Constraints

The field of life-history evolution, into which the stuff I do roughly fits, spends a lot of time thinking about optimality. What is the optimal age to start reproducing? What is the optimal amount of time to spend foraging each day? What is the optimal body size for a creature in a particular niche? The factor being optimized here is fitness, usually measured by the rate at which a sub-population with a particular trait would increase in size. The trait value that leads to the fastest increase is the optimum. Quite often when we calculate an optimum value and then measure the actual values in the population, most individuals are fairly close to the optimum. But fairly often this does not happen, and then we start talking about "optimality with constraints." By this we mean that there are certain conditions that must be met, and the optimum we are looking for is the best value that is consistent with those conditions. The most commonly considered constraint in my field is the constraint of limited resources. If you have only 100 calories a day of energy to expend, you can't expend it all on growth and maintenance and all on reproduction, your reproduction is constrained by the need for maintenance, and vice versa. So we can calculate, given a set of biologically informed assumptions, what the optimal investment in reproduction is at each age. This kind of constraint makes sense to people, and yields many useful insights. That said, it is often the only type of constraint considered in situations where many other constraints potentially come into play.

One type of constraint that is particularly hard to build theory around is that natural selection can only favor those traits that exist. That is, a trait may be drastically suboptimal, but if all individuals in the population have that trait, and the genes which determine it cannot easily be altered by mutation such that they allow a higher fitness solution, the population will continue being far from optimal.

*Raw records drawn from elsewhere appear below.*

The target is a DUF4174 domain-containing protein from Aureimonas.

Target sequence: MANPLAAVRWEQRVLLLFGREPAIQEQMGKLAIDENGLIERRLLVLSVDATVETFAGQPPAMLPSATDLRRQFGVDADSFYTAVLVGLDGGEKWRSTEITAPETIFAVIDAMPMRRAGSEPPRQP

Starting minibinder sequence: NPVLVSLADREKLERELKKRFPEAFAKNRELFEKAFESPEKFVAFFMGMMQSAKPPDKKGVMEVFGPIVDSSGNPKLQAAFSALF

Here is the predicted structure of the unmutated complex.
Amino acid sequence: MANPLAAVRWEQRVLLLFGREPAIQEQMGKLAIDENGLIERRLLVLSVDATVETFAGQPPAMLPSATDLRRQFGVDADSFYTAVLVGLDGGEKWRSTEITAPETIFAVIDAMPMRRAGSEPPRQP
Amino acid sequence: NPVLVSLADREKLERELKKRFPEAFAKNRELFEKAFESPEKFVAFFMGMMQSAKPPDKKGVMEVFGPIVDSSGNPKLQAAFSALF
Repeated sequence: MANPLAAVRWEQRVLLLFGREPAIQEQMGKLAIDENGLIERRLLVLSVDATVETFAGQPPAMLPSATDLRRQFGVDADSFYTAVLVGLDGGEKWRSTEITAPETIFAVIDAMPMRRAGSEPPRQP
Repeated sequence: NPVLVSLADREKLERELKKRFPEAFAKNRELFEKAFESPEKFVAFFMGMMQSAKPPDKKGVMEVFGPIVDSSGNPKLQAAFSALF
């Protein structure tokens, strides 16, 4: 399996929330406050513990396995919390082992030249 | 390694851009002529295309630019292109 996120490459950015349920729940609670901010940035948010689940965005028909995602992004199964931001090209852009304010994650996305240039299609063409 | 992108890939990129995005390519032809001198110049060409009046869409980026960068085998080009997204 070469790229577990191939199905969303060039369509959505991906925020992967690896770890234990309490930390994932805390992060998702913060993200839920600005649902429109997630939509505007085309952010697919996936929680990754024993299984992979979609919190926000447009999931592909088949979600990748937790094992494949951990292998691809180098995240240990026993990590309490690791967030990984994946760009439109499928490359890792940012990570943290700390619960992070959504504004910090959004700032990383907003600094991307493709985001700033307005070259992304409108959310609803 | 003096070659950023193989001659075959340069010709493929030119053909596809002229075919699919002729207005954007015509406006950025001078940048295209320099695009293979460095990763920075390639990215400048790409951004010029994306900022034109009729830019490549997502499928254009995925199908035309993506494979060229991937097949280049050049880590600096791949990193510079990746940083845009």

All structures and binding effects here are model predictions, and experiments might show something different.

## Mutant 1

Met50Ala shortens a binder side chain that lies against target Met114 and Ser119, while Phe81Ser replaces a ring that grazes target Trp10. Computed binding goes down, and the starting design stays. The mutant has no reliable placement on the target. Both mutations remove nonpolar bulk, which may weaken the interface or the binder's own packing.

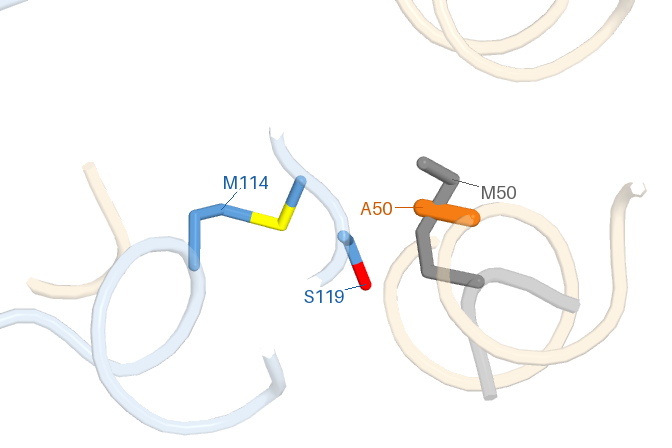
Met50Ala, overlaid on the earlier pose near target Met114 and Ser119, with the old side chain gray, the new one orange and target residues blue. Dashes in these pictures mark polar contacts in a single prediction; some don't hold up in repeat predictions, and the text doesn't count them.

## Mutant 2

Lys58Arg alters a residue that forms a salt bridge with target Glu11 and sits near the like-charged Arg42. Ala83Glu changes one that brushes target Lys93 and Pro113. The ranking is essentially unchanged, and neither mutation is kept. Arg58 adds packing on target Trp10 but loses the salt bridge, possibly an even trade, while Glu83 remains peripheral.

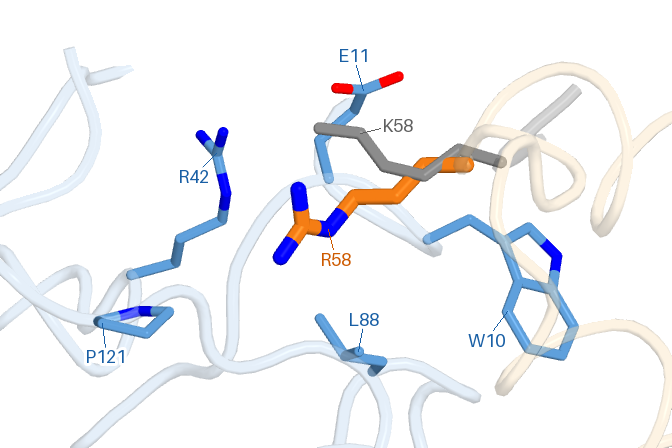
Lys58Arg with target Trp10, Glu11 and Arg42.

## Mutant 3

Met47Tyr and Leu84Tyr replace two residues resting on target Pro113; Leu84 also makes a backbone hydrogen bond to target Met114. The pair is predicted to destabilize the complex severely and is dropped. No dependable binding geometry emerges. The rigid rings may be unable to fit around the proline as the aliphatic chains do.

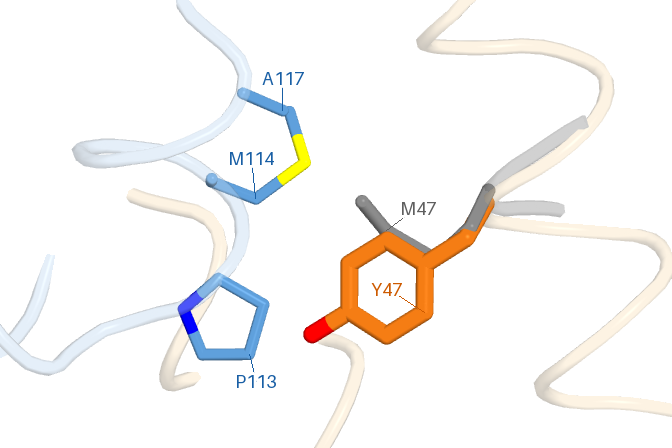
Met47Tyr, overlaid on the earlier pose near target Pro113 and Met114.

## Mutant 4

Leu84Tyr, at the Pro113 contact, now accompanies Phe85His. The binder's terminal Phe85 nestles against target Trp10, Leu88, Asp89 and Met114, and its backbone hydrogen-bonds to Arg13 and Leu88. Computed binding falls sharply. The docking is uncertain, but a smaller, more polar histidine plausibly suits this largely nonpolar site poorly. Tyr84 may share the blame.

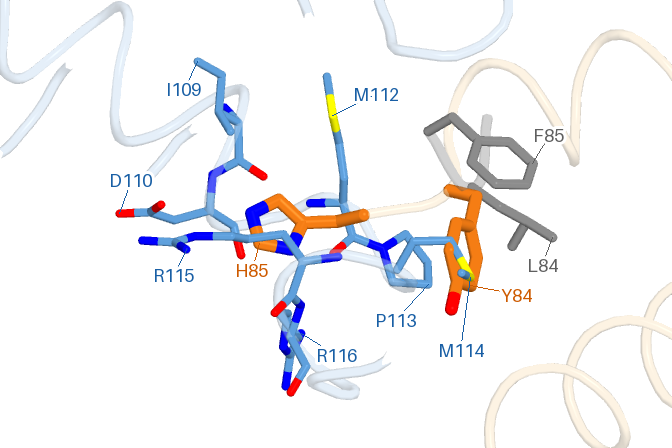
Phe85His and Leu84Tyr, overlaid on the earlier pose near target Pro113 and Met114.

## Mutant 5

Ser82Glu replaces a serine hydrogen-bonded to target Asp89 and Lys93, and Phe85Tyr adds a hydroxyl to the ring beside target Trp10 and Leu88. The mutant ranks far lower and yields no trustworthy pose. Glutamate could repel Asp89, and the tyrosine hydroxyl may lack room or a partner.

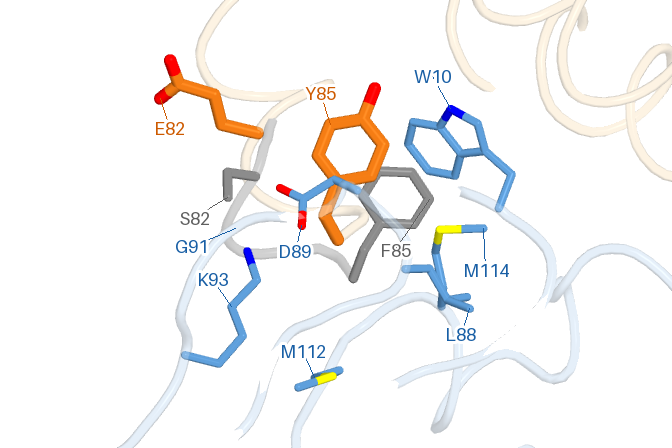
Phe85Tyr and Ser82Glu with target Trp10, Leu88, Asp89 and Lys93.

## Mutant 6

A classic example of this type of suboptimality is known as the 'obstetric dilemma.' This is the problem that humans have narrow pelvises and big heads, and the head has to pass through the pelvis during birth. In a (now somewhat out of date but still sound for our purposes) summary of one hypothesis of how humans diverged from our chimply relatives, Kristen Hawkes (the anthropologist behind the Grandmother Hypothesis) described (in 2003) the central role this obstetric dilemma played in human evolution thusly:

* Drying environments in the late Tertiary constricted African forests, making capacities to use alternative foods more advantageous among ancestral apes.
* Bipedalism was then favored because it freed hands for tool use, which
increased success at hunting big animals, and this put a premium
on larger brains.
* But the mechanics of bipedal locomotion limited pelvic width, so brain expansion created an ‘‘obstetrical dilemma’’ requiring most brain growth to be postnatal.
Consequently, children with developing brains were immature longer and were more dependent, for a longer time, on maternal care.
* The care requirements interfered with maternal hunting, so mothers relied on
provisioning from hunting mates. This help from fathers allowed mothers to produce more surviving offspring.
* Thus, parents formed lasting bonds and nuclear families became the fundamental
units of cooperation in which a sexual division of labor served familial goals of production and reproduction.

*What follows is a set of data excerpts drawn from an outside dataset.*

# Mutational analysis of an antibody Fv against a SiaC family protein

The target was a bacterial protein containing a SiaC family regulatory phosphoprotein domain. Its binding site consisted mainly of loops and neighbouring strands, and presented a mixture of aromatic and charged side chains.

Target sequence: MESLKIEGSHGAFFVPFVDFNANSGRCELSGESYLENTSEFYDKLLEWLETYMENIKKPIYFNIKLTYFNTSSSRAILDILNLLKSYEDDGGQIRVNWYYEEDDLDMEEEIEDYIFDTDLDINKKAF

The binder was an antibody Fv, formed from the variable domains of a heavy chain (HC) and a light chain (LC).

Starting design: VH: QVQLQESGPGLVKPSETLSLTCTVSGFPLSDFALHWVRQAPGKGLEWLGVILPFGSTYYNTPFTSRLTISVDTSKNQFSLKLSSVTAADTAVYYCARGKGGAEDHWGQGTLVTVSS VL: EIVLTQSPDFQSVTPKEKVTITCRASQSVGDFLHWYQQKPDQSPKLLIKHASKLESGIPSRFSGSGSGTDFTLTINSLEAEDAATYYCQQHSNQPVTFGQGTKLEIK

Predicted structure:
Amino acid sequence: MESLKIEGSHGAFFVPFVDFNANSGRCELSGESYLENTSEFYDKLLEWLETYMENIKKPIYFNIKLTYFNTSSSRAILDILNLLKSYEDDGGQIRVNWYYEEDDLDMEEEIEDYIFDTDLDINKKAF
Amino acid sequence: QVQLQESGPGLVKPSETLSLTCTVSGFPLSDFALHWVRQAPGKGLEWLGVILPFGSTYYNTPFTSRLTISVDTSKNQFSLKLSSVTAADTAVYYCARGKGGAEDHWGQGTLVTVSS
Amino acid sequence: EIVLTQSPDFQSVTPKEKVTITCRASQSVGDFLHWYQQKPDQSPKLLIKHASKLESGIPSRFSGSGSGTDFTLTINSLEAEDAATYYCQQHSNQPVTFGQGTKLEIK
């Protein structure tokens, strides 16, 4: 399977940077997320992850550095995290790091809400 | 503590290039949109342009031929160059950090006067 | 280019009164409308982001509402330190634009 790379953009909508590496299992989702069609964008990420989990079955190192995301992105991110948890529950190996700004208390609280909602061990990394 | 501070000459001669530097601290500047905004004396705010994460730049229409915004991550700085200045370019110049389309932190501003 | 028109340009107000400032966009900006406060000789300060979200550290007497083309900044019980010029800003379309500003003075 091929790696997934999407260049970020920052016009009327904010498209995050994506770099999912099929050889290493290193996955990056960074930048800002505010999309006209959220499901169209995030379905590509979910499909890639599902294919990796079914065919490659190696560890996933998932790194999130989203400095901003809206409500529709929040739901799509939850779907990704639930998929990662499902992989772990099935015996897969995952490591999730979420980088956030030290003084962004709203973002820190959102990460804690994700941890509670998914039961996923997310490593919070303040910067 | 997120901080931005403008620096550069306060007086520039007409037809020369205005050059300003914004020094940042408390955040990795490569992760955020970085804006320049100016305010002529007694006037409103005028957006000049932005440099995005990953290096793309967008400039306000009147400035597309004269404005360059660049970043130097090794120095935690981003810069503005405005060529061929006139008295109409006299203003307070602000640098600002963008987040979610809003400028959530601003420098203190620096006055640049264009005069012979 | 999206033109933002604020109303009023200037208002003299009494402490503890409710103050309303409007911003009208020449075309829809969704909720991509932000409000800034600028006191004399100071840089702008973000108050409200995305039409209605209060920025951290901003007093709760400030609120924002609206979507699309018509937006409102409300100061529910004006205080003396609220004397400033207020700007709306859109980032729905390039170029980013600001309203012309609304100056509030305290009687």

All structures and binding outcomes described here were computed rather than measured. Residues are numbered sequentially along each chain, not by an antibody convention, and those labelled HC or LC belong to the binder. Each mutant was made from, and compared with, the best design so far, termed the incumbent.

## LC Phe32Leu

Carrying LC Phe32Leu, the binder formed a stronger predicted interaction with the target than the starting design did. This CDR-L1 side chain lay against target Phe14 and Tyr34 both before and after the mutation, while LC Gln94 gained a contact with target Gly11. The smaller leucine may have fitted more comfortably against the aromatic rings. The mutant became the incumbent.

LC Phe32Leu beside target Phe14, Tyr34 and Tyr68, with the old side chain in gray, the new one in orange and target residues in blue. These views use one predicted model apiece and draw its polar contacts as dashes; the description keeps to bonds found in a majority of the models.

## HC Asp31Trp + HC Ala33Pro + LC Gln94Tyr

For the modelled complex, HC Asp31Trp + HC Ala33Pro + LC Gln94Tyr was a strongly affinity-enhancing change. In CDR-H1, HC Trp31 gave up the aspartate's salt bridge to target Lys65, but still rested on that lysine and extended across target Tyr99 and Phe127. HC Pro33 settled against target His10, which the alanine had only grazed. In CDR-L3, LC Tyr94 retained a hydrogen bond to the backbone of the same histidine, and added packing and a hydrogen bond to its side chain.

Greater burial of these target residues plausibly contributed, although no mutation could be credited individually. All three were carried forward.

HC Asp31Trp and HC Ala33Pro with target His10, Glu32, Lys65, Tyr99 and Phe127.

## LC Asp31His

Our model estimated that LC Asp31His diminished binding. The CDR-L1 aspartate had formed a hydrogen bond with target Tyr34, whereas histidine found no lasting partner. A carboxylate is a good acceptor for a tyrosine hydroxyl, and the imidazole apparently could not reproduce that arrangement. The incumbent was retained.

Now according to this story, variations of which are still supported by the scientific evidence,much of the distinctness of human life-history comes through:
1. The need for large brains and small pelvises
2. Which explains why our babies are so undeveloped
3. Which explains we take so long to mature
4. Which is an important part in explaining why we end up with our social system.
5. Which explains why we live so long.

So the optimality of a narrow pelvis, the optimality of a large brain and the need for
that brain to pass through that pelvis ends up being a central fact of human evolution. And why, we may ask, is it optimal for the baby's skull to pass through the mother's pelvis? The apparent answer is that if there is only one possible trait, that trait is the best of all possible traits.

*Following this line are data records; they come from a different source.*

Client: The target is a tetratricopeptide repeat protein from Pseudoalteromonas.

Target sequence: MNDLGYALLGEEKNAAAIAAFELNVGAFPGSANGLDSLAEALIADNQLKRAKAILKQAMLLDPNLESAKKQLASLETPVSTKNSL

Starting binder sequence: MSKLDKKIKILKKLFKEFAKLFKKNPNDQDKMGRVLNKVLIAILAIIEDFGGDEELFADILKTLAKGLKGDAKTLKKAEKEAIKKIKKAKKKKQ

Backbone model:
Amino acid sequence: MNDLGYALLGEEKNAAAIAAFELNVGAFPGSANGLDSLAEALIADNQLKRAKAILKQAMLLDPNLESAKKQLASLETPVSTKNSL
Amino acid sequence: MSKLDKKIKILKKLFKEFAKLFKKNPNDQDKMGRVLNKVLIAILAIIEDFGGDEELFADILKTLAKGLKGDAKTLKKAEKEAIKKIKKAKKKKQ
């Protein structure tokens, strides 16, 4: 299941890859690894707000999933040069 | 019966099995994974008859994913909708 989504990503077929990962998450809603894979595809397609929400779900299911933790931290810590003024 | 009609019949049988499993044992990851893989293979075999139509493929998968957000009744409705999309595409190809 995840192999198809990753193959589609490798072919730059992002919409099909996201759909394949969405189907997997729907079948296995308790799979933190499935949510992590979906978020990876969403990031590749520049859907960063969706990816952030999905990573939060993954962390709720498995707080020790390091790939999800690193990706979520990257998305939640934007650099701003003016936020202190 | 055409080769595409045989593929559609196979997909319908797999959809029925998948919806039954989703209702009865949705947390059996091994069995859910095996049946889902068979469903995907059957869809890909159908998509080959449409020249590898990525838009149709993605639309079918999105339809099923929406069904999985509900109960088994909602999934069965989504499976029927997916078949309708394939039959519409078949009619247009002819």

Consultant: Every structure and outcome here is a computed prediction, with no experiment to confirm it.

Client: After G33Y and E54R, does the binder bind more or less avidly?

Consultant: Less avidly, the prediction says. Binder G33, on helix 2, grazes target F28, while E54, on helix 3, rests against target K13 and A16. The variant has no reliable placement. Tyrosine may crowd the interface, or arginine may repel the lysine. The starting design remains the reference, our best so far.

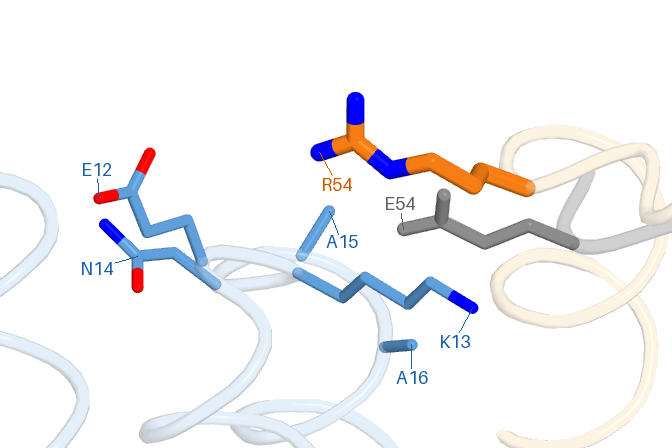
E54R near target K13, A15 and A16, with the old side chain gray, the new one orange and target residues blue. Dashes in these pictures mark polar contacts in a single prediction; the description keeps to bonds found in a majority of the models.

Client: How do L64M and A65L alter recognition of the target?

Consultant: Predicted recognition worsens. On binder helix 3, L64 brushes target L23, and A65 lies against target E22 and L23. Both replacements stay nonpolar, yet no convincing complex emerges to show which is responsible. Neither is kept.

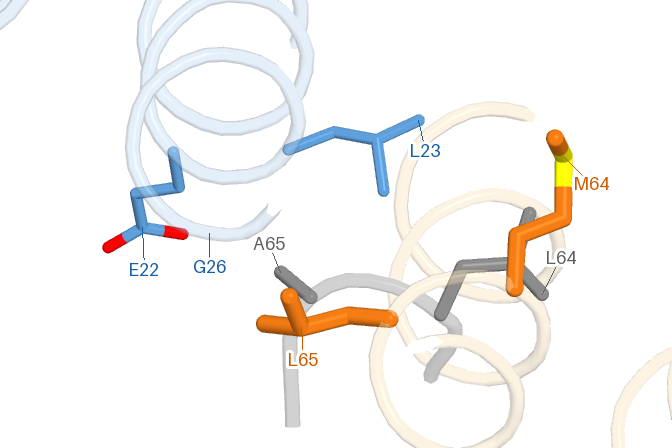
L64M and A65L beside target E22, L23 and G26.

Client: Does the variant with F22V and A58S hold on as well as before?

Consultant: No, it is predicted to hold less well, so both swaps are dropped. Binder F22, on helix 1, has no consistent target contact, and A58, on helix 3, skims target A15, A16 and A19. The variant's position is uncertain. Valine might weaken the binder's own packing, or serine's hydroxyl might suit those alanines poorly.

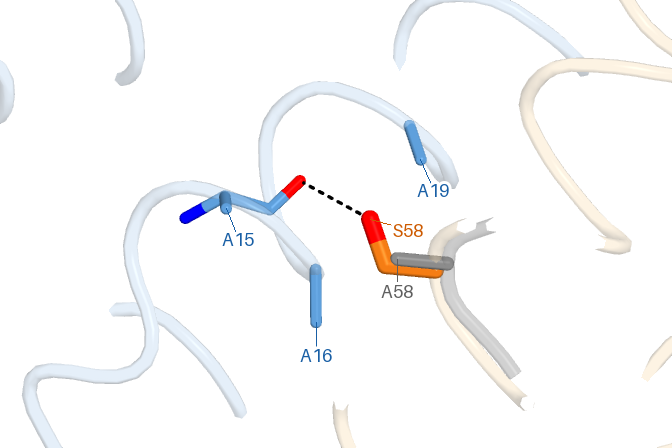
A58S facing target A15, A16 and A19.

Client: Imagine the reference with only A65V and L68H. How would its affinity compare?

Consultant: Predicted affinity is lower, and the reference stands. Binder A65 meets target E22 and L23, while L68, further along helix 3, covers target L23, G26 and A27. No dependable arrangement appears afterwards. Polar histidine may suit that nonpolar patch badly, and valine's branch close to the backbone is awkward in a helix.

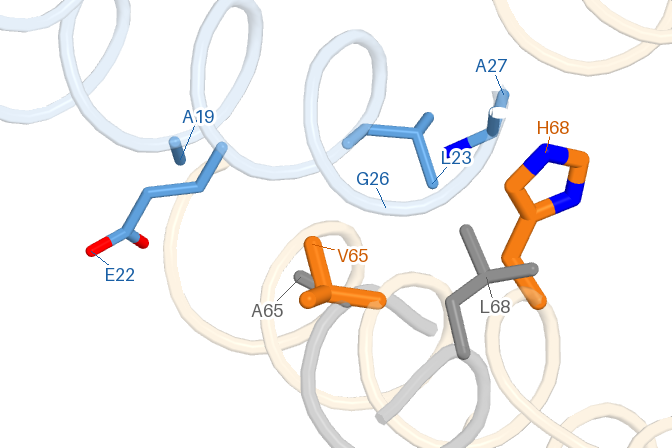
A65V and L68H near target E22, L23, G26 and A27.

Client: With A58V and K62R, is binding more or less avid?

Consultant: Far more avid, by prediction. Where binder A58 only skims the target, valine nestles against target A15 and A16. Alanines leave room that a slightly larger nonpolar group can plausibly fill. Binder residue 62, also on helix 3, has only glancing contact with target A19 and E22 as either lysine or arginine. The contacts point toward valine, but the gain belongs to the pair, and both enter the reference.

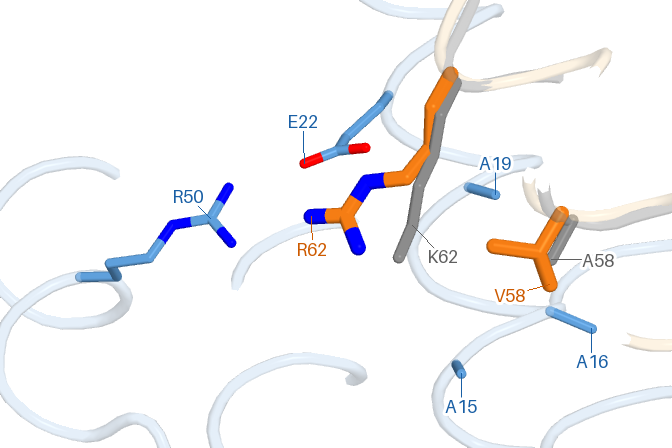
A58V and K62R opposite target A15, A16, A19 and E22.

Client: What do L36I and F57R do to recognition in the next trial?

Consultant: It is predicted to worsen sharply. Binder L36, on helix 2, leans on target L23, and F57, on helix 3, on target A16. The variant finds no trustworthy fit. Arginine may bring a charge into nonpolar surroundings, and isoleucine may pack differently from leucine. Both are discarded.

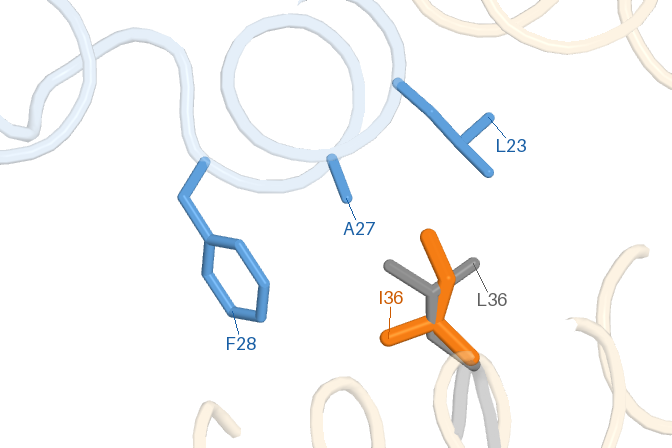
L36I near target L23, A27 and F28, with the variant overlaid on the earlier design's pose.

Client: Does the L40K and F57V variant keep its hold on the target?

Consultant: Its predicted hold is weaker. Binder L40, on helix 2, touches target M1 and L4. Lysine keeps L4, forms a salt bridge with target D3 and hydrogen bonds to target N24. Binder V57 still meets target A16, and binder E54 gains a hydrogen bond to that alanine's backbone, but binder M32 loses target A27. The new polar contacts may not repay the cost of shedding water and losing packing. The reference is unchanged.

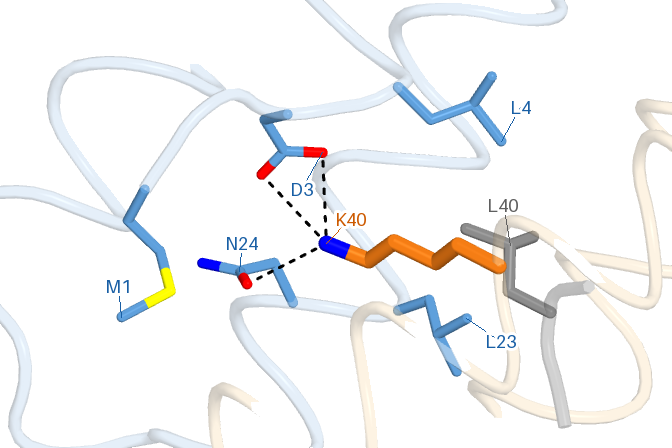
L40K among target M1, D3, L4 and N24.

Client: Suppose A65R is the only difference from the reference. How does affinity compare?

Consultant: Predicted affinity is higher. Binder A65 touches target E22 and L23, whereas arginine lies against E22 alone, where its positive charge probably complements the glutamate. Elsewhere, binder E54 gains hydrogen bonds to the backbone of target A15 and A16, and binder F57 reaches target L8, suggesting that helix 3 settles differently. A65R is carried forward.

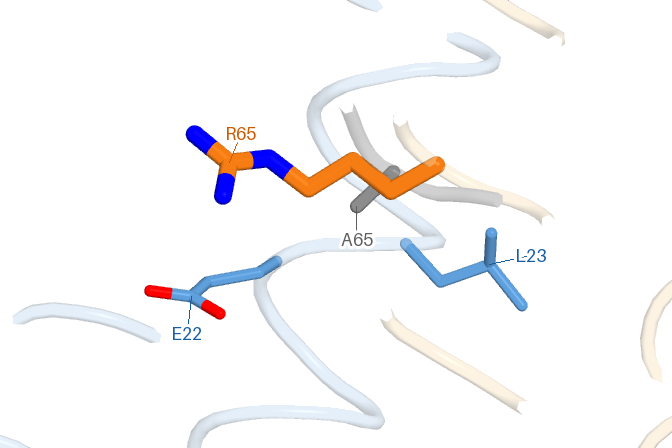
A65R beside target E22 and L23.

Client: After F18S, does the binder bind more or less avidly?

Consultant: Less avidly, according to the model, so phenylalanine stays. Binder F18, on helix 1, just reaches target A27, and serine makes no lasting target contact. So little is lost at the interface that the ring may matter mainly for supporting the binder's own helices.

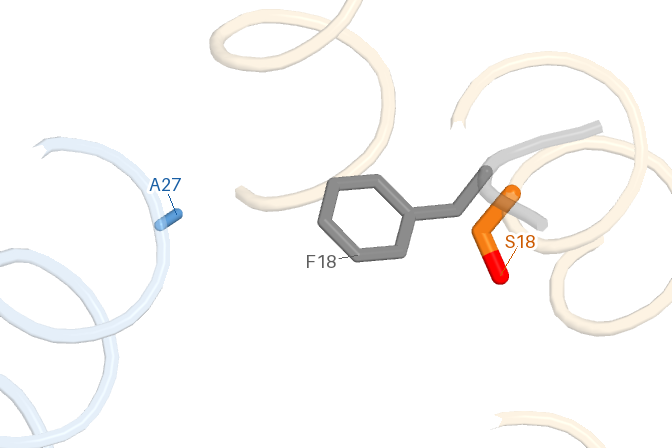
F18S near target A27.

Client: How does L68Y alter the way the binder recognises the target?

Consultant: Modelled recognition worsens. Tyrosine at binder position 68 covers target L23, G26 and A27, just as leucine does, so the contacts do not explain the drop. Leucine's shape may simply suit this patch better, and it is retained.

The pattern of vertebrates expelling their young through their pelvis dates back to
before vertebrates actually had pelvises.

Note that this fish has its gonads above and in front of its pelvic fin. That is a common trait among fish, including the lobe-finned fish from which all terrestiral vertebrates are descended. The lobe-finned fishes had bony feet with which they could support themselves on the sea floor, and the bones in their pelvic fins would eventually be modified by evolution into the legs and pelvis.



Now the first terrestrial vertebrates were amphibians, and like most frogs and salamanders, laid small soft eggs, so it was probably no problem for them to continue having the gonads in front and running a tube through the pelvis to the cloaca. This system only became problematic when the eggs got large and hard, as they are in reptiles like turtles. Turtle people like to talk about "pelvic consraint" when they discuss why turtles don't make bigger eggs.

The only non-fish vertebrates to escape the need to run the babies through the pelvis are those that no longer have ana full pelvis, like whales and most snakes. To my knowledge nobody has managed to invent an alternative outlet, so everybody, including us, has to find one way or another to get through the pelvis. In fact, the only alternative is a human invention, the cesarian section.

This obstetric dillema is a very obvious contraint of the 'no alternative' type. Whenever I get a chance to write another longish post, I'll give an example of a constraint where the lack of alternatives is less obvious because it is genetic rather than anatomical.